Rationale: Cardiac myosin binding protein-C (cMyBP-C) is heavily phosphorylated to regulate normal cardiac function under basal conditions. However, its phosphorylation level is significantly decreased in patients with heart failure and atrial fibrillation. Furthermore, decreased cMyBP-C phosphorylation causes reduced myofilament contractility and decreased calcium sensitivity. The impact of such decreases in cMyBP-C phosphorylation and myofilament calcium sensitivity on the overall calcium handling and potential induction of arrhythmogenesis is not known. Objective: To determine the necessity and sufficiency of cMyBP-C phosphorylation to regulate calcium cycling and contractility at the isolated cardiomyocyte level. Methods and Results: Contractile properties and calcium kinetics were measured in intact cardiomyocytes isolated from 3-month-old, mixed sex, mice expressing phospho-ablated (S273A/S282A/S302A) cMyBP-C (AAA) or phospho-mimetic (S273D/S282D/S302D) cMyBP-C (DDD) and nontransgenic (NTG) control mice. AAA cells displayed a significant decrease in fractional shortening compared to NTG and DDD cells (9.4% vs 12.8% in NTG, and 12.3% in DDD, p<0.0001). Similarly, AAA myocytes demonstrated abnormal calcium kinetics with increased diastolic calcium levels (20%, p<0.001 vs . NTG and DDD) and prolonged decay time of the calcium transient (26%, p<0.01 vs NTG and DDD) when compared with NTG and DDD myocytes.
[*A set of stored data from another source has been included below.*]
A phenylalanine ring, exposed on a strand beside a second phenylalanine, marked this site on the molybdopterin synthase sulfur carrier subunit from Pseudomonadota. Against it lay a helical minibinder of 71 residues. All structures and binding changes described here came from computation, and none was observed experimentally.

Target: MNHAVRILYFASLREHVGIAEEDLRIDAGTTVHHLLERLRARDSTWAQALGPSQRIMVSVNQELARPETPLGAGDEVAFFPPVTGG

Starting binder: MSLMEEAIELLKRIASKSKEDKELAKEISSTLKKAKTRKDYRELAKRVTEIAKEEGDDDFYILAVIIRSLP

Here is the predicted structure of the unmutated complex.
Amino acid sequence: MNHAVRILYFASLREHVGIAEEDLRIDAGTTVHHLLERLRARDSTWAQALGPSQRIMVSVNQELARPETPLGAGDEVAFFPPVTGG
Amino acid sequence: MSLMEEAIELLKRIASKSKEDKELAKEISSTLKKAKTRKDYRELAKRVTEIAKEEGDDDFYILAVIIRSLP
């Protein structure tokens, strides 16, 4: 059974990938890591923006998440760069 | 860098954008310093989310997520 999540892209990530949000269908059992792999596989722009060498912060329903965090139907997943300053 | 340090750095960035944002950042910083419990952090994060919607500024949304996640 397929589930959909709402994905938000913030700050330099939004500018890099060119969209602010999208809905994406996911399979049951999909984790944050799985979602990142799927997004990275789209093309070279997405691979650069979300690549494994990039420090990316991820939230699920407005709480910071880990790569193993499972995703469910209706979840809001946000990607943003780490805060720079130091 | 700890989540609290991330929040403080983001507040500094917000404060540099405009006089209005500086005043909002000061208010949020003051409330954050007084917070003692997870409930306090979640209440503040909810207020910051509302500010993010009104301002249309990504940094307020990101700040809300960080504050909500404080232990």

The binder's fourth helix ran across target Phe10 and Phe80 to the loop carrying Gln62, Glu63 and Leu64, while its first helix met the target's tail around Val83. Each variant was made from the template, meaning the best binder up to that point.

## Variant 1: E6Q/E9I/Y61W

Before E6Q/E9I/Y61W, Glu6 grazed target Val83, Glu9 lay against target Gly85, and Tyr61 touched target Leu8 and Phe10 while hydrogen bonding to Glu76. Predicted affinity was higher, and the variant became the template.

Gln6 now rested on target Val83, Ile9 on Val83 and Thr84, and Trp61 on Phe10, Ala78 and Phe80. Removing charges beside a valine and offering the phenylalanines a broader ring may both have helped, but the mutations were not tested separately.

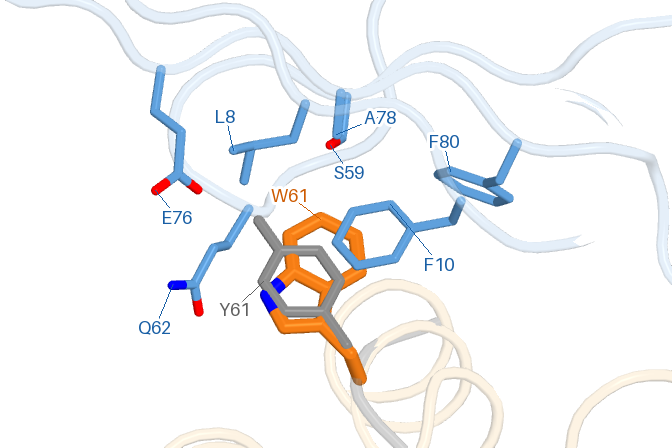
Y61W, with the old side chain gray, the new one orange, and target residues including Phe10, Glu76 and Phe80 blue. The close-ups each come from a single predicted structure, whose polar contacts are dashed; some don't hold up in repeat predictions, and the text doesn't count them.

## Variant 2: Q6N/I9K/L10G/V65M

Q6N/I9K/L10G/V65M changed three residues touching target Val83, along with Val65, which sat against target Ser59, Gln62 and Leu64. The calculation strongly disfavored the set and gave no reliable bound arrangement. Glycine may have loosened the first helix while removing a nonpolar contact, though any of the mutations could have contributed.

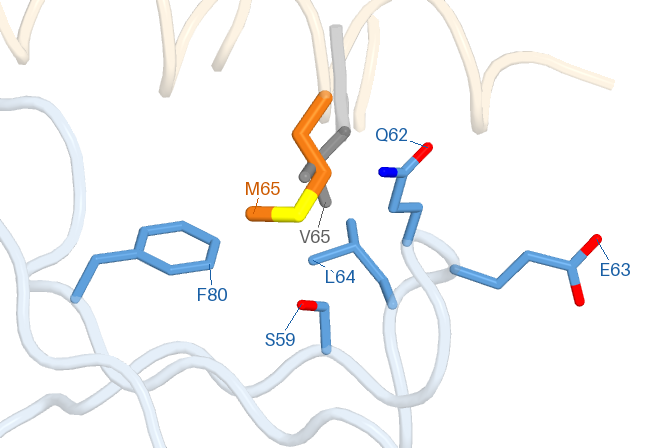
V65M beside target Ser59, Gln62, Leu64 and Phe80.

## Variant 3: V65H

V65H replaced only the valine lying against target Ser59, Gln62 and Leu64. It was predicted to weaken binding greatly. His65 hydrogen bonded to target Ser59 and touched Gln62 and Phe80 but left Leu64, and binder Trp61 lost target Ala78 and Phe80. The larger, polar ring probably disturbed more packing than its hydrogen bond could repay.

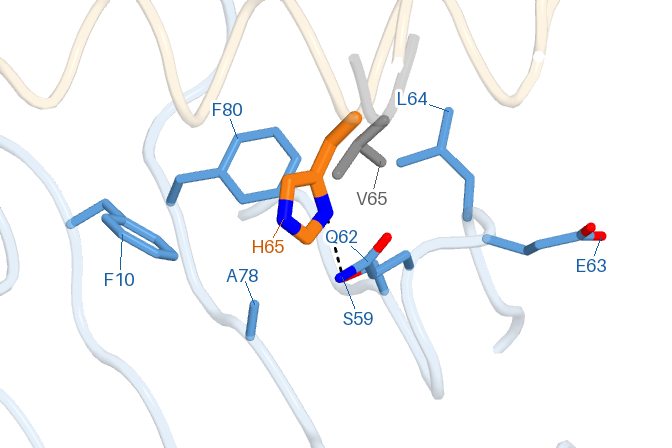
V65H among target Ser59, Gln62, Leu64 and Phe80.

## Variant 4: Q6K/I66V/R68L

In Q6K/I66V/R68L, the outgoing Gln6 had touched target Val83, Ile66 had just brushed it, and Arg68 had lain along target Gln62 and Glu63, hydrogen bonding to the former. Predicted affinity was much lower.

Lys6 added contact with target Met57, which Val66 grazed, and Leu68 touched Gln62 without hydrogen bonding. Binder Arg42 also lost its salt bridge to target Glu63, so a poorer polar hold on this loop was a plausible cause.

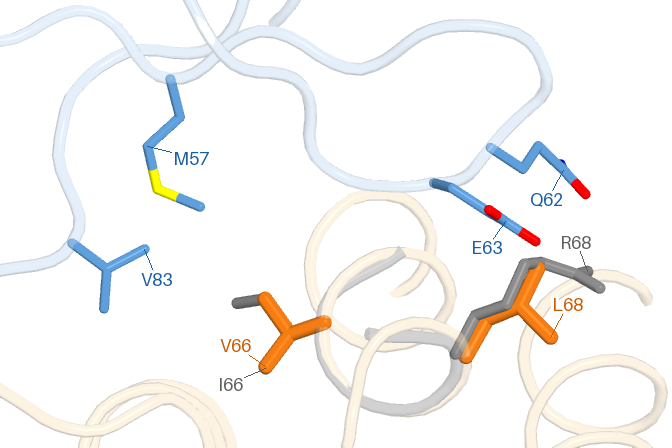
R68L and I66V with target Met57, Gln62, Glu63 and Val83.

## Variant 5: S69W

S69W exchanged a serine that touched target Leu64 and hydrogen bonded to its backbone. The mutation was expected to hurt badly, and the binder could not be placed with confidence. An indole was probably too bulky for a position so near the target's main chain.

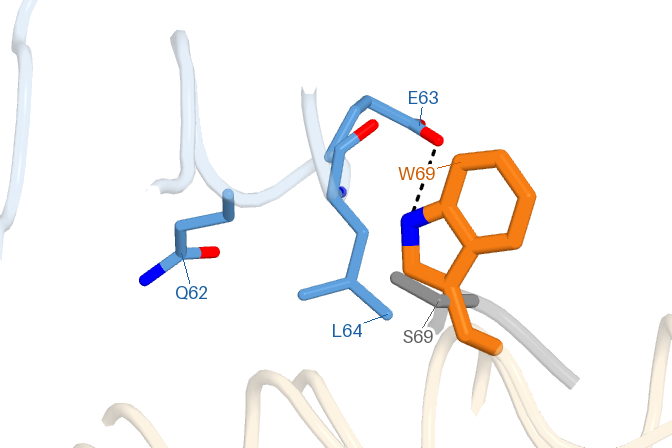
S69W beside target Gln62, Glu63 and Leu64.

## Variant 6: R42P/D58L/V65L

Caffeine-induced calcium release in AAA myocytes indicated no change in SR calcium content, while sodium-calcium exchanger function, assessed as the time constant (τau) of calcium decline, was increased (89%, p<0.01 vs NTG). However, these depressive effects in AAA myocytes were relieved by isoproterenol (100 nmol/L) stimulation. Furthermore, stress conditions (2 Hz + ISO) increased after-contractions in AAA cardiomyocytes (60% in AAA vs 13% in NTG, p<0.001 and 15% in DDD, p<0.001). In addition, preliminary data indicate increased susceptibility of the AAA mice to arrhythmias under stress conditions in vivo. Conclusion: Dephosphorylation of cMyBP-C is sufficient to reduce sarcomere contractility and impair calcium cycling resulting in spontaneous after-contractions and arrhythmias under stress conditions.